Stories and Prose (Translated)

The Helplessness of Happiness

So then, you're a happy person, aren't you?
You strike me as terribly, terribly happy.
I don't like thinking about it.
Happy people are such helpless creatures.
Living in happiness, a person eventually becomes inert and hollow.

I wish you had some incompleteness, some unfulfilled longing, some restlessness, some unhappiness.
I wish some deep melancholy would wrap itself around you.
Without these things, a person isn't quite a person.
Anyone without sorrow in them—I find them repulsive to look at.

Unhappy people feel so intimate to me.
But you feel so distant.
I like seeing you unhappy. And yet, even this small unhappiness of yours gives me a headache!
I want to see you the way I imagine you should be, and yet once you become the way I imagine, I no longer like it.
There is only one you I can bear, and only one you I cannot bear.
What do I even want? I don't know myself! Damn it all! I can't stand living like this!

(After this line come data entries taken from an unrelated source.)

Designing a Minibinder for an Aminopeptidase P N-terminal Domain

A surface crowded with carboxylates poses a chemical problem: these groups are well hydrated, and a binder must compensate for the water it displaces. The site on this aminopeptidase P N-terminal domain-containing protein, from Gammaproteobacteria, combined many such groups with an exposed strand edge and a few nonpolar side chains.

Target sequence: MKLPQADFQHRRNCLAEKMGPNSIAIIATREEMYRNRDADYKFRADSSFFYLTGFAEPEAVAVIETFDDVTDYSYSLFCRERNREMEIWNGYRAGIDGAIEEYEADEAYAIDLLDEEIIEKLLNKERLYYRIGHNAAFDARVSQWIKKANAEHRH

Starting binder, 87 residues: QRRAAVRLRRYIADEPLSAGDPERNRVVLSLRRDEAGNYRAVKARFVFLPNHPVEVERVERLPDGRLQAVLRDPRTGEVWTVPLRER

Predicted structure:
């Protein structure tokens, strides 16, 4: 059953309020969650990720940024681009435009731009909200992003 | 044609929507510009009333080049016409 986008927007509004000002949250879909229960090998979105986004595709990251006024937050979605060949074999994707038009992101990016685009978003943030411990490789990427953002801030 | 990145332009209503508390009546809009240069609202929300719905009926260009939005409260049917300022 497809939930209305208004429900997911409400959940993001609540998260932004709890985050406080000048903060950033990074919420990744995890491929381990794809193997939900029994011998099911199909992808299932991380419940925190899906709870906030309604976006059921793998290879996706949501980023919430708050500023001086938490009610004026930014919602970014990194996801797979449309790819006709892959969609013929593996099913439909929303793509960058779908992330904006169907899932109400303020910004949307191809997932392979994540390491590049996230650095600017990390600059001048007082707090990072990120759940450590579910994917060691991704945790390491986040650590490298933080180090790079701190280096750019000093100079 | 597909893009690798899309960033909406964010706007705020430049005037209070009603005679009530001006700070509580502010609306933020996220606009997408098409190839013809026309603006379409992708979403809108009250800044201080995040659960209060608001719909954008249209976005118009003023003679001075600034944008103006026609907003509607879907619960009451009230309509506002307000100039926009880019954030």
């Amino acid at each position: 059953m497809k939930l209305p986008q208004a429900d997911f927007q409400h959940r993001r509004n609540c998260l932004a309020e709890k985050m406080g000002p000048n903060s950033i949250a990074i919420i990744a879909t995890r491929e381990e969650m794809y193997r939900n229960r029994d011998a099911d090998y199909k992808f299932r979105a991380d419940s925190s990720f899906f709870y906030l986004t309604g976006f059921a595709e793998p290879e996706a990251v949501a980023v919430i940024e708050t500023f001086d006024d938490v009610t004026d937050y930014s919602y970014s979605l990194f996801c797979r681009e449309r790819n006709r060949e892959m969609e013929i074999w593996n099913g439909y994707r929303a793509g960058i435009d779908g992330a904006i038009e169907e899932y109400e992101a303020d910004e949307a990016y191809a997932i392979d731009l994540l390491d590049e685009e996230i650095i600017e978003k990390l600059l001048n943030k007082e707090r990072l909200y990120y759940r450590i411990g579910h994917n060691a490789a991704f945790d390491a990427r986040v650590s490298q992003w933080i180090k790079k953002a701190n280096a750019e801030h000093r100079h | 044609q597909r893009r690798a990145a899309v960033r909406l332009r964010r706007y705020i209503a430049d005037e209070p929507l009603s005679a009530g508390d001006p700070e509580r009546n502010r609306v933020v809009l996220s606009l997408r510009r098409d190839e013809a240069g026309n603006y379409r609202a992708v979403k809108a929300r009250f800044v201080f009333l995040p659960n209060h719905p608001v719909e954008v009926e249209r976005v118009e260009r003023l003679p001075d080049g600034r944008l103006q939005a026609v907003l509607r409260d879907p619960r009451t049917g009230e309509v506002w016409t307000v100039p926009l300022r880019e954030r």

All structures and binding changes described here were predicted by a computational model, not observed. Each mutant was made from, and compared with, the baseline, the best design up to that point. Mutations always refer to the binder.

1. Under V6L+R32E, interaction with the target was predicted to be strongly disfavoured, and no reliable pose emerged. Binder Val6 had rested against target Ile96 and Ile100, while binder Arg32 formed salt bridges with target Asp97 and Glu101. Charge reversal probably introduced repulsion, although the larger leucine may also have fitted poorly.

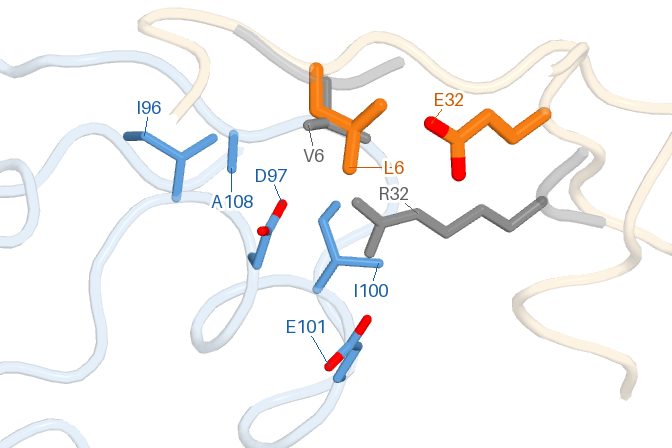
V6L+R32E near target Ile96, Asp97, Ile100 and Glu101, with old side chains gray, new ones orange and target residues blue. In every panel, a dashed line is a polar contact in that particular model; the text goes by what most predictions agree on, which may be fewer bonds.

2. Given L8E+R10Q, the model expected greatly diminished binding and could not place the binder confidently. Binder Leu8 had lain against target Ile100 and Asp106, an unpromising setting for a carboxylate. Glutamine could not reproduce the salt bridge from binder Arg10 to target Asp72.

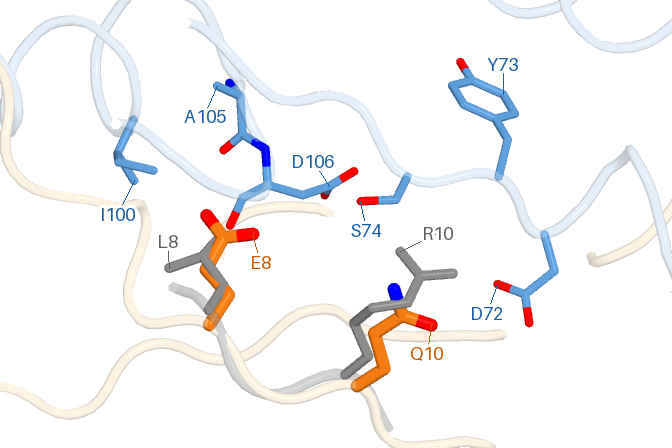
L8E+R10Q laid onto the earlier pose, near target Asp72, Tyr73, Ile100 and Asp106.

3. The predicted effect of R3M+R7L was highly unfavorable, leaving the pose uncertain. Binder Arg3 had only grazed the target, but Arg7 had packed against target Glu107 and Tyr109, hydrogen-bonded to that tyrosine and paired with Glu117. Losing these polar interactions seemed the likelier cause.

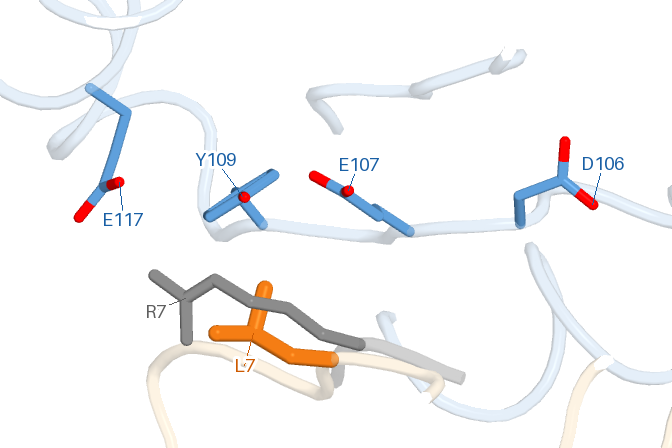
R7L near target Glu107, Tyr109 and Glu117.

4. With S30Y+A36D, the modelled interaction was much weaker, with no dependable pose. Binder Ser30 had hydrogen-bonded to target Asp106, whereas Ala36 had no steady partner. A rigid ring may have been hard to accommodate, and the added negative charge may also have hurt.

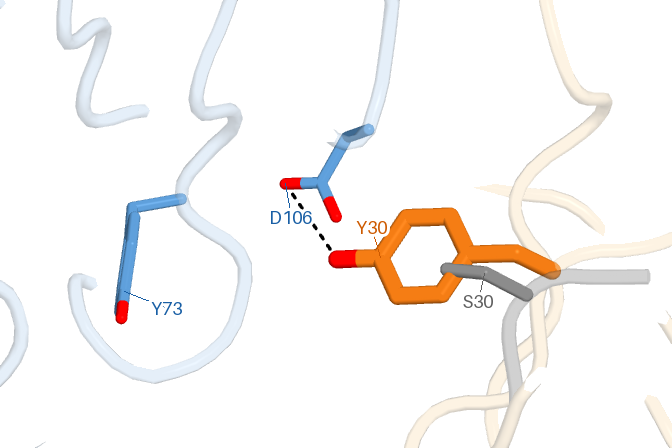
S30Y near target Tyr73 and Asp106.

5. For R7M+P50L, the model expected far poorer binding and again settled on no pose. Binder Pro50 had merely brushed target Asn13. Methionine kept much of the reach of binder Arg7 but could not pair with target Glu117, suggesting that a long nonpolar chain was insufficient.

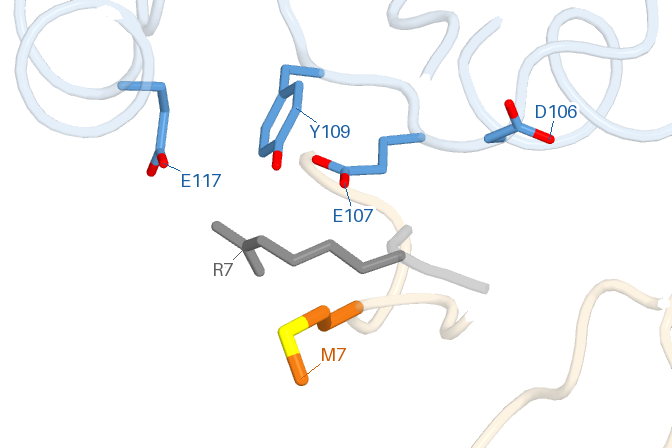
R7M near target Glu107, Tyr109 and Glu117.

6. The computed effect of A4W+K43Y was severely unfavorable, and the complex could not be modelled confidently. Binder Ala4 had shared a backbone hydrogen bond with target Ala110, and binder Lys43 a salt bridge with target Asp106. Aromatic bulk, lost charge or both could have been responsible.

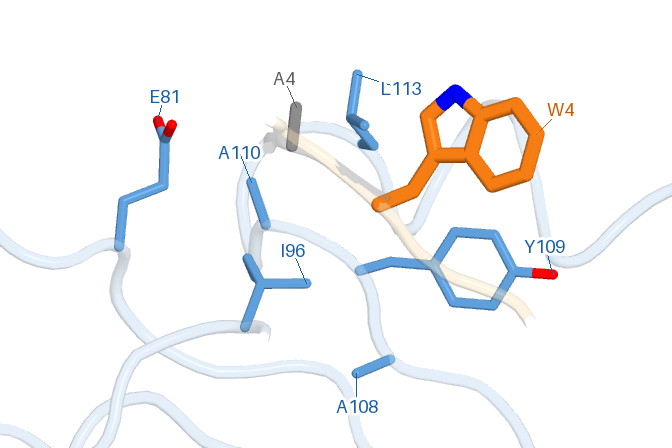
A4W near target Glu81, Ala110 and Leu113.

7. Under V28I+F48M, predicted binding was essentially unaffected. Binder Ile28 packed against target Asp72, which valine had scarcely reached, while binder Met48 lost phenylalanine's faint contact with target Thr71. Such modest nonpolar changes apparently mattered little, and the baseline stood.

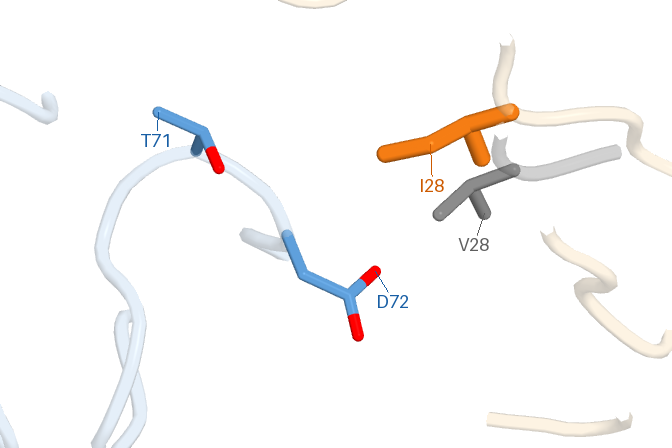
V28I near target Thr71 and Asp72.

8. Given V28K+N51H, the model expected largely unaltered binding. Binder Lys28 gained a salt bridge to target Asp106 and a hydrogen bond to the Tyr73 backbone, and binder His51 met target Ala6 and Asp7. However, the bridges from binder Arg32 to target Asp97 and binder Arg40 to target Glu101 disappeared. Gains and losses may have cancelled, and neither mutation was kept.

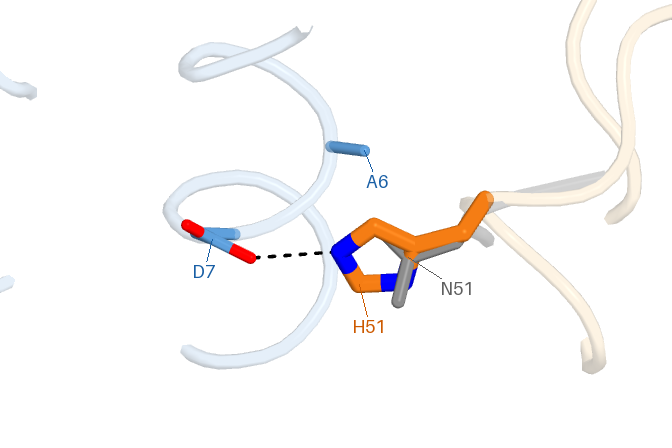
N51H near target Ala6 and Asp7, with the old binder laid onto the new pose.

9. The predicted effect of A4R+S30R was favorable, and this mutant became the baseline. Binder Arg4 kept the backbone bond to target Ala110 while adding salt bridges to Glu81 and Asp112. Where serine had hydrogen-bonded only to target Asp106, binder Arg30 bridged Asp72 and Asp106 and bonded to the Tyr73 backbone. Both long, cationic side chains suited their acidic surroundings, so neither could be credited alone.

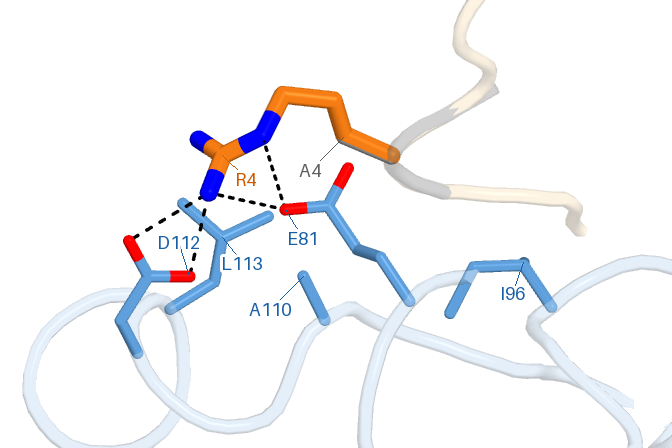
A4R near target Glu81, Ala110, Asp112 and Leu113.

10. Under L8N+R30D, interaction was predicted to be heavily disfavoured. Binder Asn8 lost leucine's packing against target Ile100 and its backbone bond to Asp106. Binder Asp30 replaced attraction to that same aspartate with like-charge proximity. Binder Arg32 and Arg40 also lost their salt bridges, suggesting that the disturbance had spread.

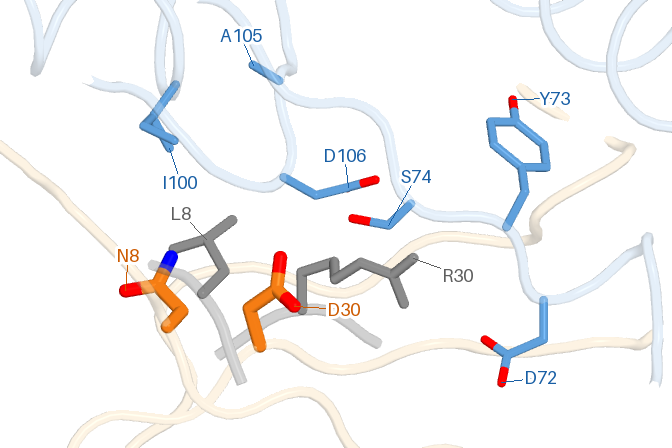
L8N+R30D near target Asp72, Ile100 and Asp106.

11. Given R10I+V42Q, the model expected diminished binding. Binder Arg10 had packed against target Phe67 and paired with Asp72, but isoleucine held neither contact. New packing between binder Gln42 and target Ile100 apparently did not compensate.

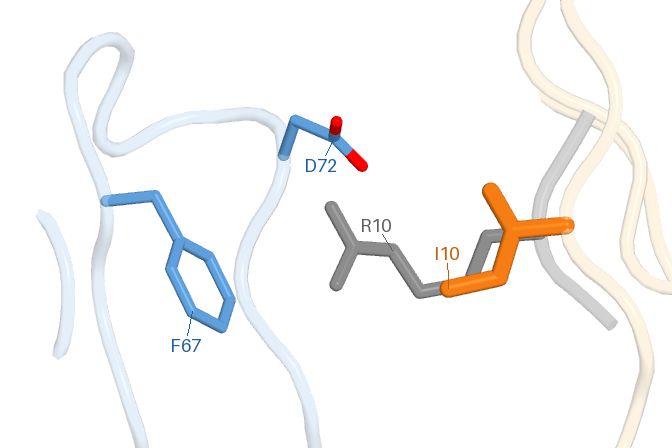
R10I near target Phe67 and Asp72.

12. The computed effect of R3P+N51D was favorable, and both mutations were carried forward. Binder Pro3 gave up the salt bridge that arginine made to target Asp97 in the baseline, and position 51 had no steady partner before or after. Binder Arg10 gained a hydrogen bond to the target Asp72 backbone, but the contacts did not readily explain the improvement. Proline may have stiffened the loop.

I have thousands upon thousands of small, fragmented sorrows. You don't have sorrows like that, but those one or two sorrows you do have—in magnitude, they are far, far greater than all my sorrows combined.

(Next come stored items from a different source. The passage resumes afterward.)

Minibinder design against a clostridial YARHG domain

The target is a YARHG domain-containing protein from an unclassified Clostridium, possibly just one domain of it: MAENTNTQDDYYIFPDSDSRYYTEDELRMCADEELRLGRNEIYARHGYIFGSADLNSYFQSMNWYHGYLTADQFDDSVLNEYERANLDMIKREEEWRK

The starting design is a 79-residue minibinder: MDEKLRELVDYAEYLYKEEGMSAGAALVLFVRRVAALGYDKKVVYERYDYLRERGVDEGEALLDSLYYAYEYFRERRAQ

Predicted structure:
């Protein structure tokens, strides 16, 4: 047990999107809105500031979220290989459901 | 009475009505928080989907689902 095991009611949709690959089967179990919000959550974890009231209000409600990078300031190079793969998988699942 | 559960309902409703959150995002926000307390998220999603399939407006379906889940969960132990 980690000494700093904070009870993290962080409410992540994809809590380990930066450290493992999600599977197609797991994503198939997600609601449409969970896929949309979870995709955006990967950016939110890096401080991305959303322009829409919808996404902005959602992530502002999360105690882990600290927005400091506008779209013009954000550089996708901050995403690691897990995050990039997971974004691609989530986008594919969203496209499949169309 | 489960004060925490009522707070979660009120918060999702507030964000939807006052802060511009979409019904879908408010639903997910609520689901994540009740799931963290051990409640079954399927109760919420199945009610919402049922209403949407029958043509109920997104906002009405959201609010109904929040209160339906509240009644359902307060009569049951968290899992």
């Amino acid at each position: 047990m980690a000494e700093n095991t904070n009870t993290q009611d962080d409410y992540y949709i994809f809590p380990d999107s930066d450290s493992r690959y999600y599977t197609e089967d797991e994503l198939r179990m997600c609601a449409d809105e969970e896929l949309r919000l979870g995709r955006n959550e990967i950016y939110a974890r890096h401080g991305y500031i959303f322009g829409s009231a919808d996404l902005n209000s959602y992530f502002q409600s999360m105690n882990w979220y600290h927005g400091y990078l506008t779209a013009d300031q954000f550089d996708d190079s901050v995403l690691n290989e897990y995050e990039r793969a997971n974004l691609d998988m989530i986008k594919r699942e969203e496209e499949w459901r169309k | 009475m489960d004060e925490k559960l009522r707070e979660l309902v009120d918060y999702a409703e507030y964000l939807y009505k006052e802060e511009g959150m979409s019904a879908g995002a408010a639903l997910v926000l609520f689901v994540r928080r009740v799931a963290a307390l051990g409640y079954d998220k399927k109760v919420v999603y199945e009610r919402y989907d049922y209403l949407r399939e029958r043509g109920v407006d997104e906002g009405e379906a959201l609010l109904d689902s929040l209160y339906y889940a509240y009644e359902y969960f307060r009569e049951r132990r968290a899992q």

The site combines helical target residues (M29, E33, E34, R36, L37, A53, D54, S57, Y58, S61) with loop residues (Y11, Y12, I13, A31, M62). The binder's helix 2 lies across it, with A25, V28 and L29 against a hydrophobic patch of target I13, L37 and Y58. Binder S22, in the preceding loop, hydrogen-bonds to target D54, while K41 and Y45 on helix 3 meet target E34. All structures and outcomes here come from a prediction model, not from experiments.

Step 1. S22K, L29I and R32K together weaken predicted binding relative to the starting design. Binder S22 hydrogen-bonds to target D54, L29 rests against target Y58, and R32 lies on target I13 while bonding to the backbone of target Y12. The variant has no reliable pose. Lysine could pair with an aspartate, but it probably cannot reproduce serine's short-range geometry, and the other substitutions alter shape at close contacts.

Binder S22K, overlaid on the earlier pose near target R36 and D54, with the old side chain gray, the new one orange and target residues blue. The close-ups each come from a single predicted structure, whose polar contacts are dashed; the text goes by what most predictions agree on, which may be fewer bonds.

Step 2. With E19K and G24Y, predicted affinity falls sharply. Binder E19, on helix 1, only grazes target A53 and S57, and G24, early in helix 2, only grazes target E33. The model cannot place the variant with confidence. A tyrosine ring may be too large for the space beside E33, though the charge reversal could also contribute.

Yet still, you're better off; better to carry one great sorrow than countless small ones. A great sorrow passes in time, but the small sorrows—a person must carry those all their life. A great sorrow can truly be healed, but if you try to rid yourself of a small sorrow, half a dozen more come creeping in from nowhere!

I wish your happiness held some sorrow in it, and your sorrow held some happiness in it.